Dirac wrote a sentence that one cannot help but feel a lot of sympathy and admiration for: “A good part of my work consists of playing with equations and listening to what they tell me”. And Dirac was consistent with what his equation said, so that he predicted the existence of antimatter: not because he had smelled its smell, or seen its colour, or heard how it sounds when struck with a gong, nor because he had caressed the softness or suffered the roughness of its touch or appreciated its sour or sweet taste. It was not Dirac’s senses that led him to say that antimatter existed, but a mental process guided by a mathematical equation. An equation that is tasteless, odourless and tasteless to the senses as only a mathematical equation can be, but which, by the same token, is to a properly trained brain a prodigy of aromas, flavours, colours, melodies and caresses.
His equation told Dirac that somewhere in the universe there had to be anti-electrons. But this was so revolutionary that Dirac was slow to believe it, and he searched for a while for other, less drastic explanations. But, failing to find them, he ended up relying on the unreasonable ability of mathematics to explain nature, and in 1931, two years or so after he had proposed his equation, he repeated aloud the spectacular prophecy he had heard from the lips of his equation. He did so with due caution – the proper caution, on the other hand, that one would expect from a person of his character.

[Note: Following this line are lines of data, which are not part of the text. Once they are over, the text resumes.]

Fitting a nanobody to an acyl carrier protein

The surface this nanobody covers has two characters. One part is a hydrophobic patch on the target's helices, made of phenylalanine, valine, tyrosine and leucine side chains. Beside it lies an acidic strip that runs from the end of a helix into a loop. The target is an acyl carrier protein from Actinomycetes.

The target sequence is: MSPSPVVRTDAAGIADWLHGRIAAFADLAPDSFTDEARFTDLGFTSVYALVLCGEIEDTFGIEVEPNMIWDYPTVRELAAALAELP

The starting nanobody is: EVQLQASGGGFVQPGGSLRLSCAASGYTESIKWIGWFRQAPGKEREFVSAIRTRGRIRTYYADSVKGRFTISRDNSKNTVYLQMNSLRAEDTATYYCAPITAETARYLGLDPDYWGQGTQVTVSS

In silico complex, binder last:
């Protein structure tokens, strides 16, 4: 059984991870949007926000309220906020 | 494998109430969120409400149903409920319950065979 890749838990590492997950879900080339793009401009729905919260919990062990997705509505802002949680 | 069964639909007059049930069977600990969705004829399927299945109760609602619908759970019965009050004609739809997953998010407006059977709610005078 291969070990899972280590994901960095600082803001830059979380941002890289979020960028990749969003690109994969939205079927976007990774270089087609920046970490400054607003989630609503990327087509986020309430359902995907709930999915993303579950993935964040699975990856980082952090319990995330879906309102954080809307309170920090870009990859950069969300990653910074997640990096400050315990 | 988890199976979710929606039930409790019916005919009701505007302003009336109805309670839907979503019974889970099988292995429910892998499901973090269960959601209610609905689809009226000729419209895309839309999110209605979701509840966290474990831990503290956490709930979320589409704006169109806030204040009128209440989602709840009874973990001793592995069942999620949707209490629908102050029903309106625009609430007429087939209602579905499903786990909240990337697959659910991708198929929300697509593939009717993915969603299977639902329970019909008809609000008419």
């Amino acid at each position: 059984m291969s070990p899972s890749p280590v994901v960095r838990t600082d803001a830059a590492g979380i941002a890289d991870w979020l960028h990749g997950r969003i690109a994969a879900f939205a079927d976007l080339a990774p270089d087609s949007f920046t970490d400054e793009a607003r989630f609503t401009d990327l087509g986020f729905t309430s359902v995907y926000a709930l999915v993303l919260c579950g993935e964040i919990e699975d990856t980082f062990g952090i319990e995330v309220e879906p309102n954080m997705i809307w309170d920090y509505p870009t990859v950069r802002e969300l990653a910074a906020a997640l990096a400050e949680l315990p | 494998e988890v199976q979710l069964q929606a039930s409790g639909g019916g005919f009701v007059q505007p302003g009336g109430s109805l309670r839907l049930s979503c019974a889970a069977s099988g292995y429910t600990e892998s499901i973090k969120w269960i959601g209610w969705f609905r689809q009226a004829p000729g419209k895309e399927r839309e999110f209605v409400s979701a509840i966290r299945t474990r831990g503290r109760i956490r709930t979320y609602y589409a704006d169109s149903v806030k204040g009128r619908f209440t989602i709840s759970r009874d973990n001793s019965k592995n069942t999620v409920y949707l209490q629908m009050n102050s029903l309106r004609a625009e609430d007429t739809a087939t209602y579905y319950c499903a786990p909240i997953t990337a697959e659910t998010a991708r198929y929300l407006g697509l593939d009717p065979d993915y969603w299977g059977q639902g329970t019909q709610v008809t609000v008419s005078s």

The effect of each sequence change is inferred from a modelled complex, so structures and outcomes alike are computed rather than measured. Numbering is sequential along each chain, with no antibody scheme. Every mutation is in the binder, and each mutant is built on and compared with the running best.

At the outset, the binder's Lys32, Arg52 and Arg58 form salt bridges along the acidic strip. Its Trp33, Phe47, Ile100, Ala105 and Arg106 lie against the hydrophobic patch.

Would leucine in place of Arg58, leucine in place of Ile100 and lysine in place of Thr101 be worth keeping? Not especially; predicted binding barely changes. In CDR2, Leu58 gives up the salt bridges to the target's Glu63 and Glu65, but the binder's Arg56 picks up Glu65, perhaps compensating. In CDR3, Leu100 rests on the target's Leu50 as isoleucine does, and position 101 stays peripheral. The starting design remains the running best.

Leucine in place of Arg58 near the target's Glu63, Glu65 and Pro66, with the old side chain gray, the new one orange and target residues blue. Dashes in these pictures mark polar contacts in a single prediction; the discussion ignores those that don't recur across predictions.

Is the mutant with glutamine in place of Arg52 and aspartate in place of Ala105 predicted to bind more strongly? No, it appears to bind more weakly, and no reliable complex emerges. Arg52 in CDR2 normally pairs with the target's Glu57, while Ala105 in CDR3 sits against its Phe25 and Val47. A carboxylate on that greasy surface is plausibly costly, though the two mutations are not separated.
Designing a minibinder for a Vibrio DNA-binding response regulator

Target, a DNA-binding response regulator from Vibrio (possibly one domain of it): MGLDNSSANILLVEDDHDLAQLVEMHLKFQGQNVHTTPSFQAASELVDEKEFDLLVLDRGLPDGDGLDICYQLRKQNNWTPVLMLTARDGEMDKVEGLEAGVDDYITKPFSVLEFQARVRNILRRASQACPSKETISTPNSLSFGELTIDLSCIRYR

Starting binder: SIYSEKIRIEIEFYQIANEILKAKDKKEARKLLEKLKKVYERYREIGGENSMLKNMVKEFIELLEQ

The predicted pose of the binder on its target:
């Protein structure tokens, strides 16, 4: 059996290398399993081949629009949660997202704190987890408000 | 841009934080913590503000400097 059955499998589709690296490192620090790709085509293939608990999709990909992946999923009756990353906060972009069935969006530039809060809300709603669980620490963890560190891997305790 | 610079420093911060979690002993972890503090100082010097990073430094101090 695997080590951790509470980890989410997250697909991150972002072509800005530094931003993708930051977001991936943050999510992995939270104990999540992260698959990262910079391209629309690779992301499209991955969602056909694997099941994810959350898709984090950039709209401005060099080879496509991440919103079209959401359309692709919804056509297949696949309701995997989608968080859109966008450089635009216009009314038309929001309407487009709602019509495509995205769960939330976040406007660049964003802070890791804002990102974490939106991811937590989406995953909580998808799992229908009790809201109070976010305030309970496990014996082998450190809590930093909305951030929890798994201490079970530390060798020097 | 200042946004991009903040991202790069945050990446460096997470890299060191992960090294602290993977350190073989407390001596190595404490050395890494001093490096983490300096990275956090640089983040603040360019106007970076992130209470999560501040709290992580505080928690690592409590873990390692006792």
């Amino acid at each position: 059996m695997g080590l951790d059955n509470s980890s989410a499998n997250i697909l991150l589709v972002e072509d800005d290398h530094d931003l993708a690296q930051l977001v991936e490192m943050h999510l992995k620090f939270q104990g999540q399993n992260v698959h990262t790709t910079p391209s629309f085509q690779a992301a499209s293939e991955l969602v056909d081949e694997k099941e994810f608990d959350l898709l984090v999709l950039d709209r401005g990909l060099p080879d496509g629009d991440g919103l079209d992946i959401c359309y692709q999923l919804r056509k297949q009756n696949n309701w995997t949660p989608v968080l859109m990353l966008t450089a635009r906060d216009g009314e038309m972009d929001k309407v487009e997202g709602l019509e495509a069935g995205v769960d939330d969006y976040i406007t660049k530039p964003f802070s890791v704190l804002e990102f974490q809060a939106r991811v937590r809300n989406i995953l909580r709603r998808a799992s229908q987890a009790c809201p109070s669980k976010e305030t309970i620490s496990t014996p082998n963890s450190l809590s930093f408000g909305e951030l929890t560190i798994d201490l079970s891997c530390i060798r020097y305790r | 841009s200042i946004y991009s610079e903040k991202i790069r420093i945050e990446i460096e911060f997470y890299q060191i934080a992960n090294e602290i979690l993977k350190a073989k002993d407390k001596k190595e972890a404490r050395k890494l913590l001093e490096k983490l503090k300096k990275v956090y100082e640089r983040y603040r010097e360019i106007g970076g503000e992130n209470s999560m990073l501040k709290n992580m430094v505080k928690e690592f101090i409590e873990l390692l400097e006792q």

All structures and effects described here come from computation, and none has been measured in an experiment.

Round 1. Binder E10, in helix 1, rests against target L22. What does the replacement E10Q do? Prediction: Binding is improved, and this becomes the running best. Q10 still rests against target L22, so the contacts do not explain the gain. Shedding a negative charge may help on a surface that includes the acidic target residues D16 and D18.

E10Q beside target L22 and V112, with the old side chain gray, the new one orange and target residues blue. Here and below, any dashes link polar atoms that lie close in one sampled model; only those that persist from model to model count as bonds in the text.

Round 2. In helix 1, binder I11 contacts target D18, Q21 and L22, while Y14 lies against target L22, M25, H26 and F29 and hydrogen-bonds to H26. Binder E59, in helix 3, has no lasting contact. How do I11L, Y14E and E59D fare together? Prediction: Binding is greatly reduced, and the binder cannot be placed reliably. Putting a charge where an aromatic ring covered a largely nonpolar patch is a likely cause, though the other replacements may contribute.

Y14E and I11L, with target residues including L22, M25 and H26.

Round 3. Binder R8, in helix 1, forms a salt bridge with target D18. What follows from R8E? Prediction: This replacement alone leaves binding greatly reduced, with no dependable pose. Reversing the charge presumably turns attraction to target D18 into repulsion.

And the world did not have to wait long to see Dirac’s prediction confirmed: since Henri Becquerel discovered radioactivity in 1896, a search for radioactive sources in nature had begun. It was discovered that, surprisingly, the radiations were ubiquitous and that they increased in the atmosphere with height – an increase reflected by detectors on balloons. In the early 1910s, there was no choice but to conclude that much of it was not of terrestrial but cosmic origin: it came from outside. The study of these cosmic rays was then intensified in an attempt to elucidate their nature, which means investigating what kind of particles they are composed of. One of the laboratories that devoted most effort to this study was owned by the California Institute of Technology, where Carl Anderson (1905-1991), a sorcerer’s apprentice, using powerful magnets, lead filters and fog cameras, succeeded in August 1932 in photographing the trajectory of particles present in cosmic rays: they were identical in every respect to those left by electrons, but had an inverse curvature with respect to the latter, which indicated a positive charge. This newly discovered extraterrestrial inhabitant was christened the positron; it later emerged that it had already left traces detected by other scientists who failed to see the new particle.
And the positron turned out to be the antiparticle that Dirac had listened to in his equation.
That was the first little piece of antimatter discovered; then, in 1955, the antiproton was discovered in Berkeley and, a year later, the antineutron, and in 1965 Soviet scientists discovered antideuterium: the first complex particle made of antimatter; and in 1978 at CERN in Geneva antitritium was created, and in 1996 nine complete atoms of antihydrogen…
Dirac received the Nobel Prize in Physics in 1933 for his contributions to the fundamental equations of quantum mechanics, while Anderson received it in 1936 for the discovery of the positron.
References
A.J. Durán, Pasiones, piojos, dioses… y matemáticas, Destino, Barcelona, 2009.